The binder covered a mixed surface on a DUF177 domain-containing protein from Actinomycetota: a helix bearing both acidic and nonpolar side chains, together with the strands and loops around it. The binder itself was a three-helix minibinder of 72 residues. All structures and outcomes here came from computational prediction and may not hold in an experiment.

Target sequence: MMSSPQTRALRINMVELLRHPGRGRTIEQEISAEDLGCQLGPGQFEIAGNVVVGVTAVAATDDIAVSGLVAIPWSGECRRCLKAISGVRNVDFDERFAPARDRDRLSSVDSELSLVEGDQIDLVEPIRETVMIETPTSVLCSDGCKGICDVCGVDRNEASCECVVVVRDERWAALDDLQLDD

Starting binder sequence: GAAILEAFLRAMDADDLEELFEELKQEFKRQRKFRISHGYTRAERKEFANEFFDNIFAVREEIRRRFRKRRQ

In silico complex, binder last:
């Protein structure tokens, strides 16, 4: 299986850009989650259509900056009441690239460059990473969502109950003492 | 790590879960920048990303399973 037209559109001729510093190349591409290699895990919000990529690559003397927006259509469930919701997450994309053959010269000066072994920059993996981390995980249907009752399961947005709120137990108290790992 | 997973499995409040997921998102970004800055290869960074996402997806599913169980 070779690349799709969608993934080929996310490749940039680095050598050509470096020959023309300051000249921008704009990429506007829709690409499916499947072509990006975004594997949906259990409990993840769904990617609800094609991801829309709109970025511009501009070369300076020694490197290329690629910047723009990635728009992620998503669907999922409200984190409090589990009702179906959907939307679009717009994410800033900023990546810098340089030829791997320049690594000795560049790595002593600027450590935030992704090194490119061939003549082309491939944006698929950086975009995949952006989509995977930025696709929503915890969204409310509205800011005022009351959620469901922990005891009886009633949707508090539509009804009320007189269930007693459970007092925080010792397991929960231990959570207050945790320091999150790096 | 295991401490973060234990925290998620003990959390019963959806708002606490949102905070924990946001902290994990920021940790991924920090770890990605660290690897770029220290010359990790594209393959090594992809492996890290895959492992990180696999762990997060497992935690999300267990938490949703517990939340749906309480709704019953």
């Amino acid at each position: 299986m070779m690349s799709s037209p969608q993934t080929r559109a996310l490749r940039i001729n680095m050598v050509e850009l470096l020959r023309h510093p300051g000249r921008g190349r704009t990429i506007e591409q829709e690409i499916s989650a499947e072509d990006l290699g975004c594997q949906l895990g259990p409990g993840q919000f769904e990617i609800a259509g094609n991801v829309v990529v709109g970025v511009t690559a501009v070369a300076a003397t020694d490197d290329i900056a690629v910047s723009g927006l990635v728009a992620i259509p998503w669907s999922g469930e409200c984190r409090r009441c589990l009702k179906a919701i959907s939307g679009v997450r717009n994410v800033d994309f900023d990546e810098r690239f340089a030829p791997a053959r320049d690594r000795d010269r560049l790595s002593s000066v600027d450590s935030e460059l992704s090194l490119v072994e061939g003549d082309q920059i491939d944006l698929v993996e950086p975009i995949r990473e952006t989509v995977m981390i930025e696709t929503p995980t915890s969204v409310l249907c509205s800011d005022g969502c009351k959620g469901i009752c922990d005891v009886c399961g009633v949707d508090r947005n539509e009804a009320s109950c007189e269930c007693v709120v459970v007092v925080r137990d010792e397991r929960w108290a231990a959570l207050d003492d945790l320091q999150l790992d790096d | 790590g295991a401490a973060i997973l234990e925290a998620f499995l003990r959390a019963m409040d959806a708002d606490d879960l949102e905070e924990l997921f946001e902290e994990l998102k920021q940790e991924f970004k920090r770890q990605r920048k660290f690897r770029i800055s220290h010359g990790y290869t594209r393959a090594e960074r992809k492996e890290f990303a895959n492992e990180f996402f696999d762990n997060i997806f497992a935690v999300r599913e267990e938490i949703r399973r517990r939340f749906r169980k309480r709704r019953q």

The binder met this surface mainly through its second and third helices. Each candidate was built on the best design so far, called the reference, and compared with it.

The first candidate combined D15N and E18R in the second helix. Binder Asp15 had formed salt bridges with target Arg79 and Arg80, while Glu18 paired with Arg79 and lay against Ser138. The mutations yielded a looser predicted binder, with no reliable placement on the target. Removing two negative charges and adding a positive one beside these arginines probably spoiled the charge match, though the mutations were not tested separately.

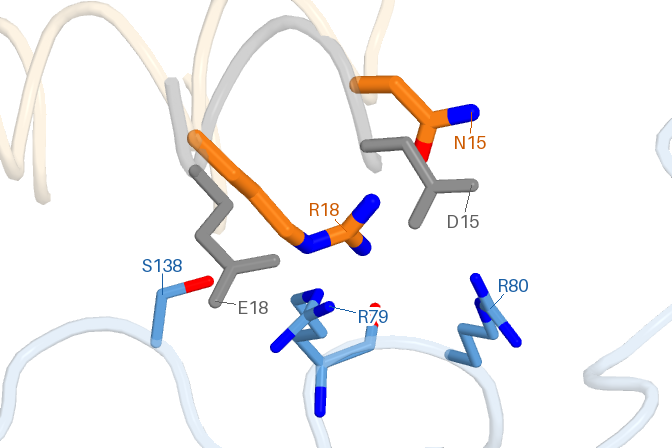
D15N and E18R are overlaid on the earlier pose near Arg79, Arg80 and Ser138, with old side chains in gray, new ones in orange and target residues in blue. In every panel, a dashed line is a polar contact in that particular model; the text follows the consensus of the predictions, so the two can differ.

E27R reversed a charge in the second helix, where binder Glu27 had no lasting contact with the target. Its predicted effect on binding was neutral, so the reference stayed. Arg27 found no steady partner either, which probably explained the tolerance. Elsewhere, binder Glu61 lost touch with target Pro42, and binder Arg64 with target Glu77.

=====

Please work out how many lines in this listing contain "sequence", then give only that number.

# Problem solution:
2